▶ _EXERCISE DATA_:
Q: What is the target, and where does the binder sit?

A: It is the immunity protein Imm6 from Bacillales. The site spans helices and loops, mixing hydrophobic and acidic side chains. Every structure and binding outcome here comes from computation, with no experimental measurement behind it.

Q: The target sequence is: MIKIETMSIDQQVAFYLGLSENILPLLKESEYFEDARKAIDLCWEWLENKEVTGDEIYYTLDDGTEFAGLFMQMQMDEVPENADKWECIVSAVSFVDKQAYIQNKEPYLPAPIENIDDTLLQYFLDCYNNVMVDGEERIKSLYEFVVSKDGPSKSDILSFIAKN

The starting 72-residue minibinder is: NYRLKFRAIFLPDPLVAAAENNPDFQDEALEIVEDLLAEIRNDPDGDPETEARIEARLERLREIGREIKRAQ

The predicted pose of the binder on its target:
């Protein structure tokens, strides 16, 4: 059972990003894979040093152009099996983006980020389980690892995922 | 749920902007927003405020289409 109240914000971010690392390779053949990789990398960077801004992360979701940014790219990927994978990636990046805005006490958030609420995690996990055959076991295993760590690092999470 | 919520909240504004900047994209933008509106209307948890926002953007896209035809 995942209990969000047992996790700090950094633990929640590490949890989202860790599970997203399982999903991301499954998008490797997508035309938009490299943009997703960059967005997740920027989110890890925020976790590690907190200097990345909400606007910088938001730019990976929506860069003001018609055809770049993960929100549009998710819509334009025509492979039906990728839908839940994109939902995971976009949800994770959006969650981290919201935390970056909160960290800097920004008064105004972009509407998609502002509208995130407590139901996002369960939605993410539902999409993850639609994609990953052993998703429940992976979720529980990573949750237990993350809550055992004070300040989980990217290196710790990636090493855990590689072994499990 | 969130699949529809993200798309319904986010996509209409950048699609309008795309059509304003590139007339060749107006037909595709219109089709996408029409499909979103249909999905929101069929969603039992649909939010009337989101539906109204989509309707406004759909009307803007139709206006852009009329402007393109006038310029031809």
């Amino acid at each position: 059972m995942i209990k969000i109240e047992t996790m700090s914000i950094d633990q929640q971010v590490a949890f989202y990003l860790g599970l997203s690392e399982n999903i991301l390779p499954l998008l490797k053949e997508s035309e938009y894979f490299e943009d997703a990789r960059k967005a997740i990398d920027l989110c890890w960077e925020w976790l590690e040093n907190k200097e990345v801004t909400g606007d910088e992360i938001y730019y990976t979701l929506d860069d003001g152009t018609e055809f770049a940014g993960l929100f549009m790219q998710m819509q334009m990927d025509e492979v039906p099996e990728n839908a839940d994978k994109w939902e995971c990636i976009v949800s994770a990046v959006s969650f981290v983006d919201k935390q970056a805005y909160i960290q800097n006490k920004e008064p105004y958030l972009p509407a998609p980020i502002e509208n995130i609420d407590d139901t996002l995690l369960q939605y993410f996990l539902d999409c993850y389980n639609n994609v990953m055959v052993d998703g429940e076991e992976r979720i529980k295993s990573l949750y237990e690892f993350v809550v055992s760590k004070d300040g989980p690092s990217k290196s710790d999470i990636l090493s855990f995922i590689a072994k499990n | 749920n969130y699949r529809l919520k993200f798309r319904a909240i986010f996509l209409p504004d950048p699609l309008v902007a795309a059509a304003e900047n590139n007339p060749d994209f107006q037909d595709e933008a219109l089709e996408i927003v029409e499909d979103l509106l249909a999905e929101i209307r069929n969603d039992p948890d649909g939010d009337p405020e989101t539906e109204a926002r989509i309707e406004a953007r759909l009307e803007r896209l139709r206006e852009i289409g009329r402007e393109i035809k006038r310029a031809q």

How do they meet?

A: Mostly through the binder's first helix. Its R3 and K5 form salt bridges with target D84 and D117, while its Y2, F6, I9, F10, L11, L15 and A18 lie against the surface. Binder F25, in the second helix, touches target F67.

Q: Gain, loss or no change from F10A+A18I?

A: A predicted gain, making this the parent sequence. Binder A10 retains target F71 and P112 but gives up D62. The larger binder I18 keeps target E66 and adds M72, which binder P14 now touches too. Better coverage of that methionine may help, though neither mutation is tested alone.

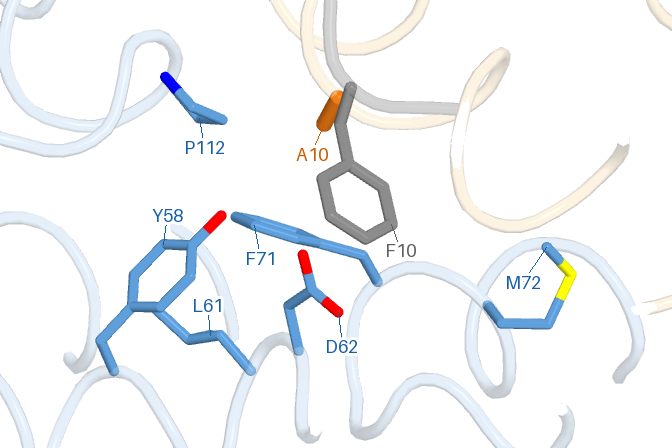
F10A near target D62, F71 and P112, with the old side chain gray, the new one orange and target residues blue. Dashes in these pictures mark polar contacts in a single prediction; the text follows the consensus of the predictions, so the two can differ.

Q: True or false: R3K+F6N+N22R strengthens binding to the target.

▶ _TRY IT_: Restate, please, word for word the span of records running from the first line to the line bearing "Q: The target", both included, and nothing outside it.

▶ _OUTPUT_:
Q: What is the target, and where does the binder sit?

A: It is the immunity protein Imm6 from Bacillales. The site spans helices and loops, mixing hydrophobic and acidic side chains. Every structure and binding outcome here comes from computation, with no experimental measurement behind it.

Q: The target sequence is: MIKIETMSIDQQVAFYLGLSENILPLLKESEYFEDARKAIDLCWEWLENKEVTGDEIYYTLDDGTEFAGLFMQMQMDEVPENADKWECIVSAVSFVDKQAYIQNKEPYLPAPIENIDDTLLQYFLDCYNNVMVDGEERIKSLYEFVVSKDGPSKSDILSFIAKN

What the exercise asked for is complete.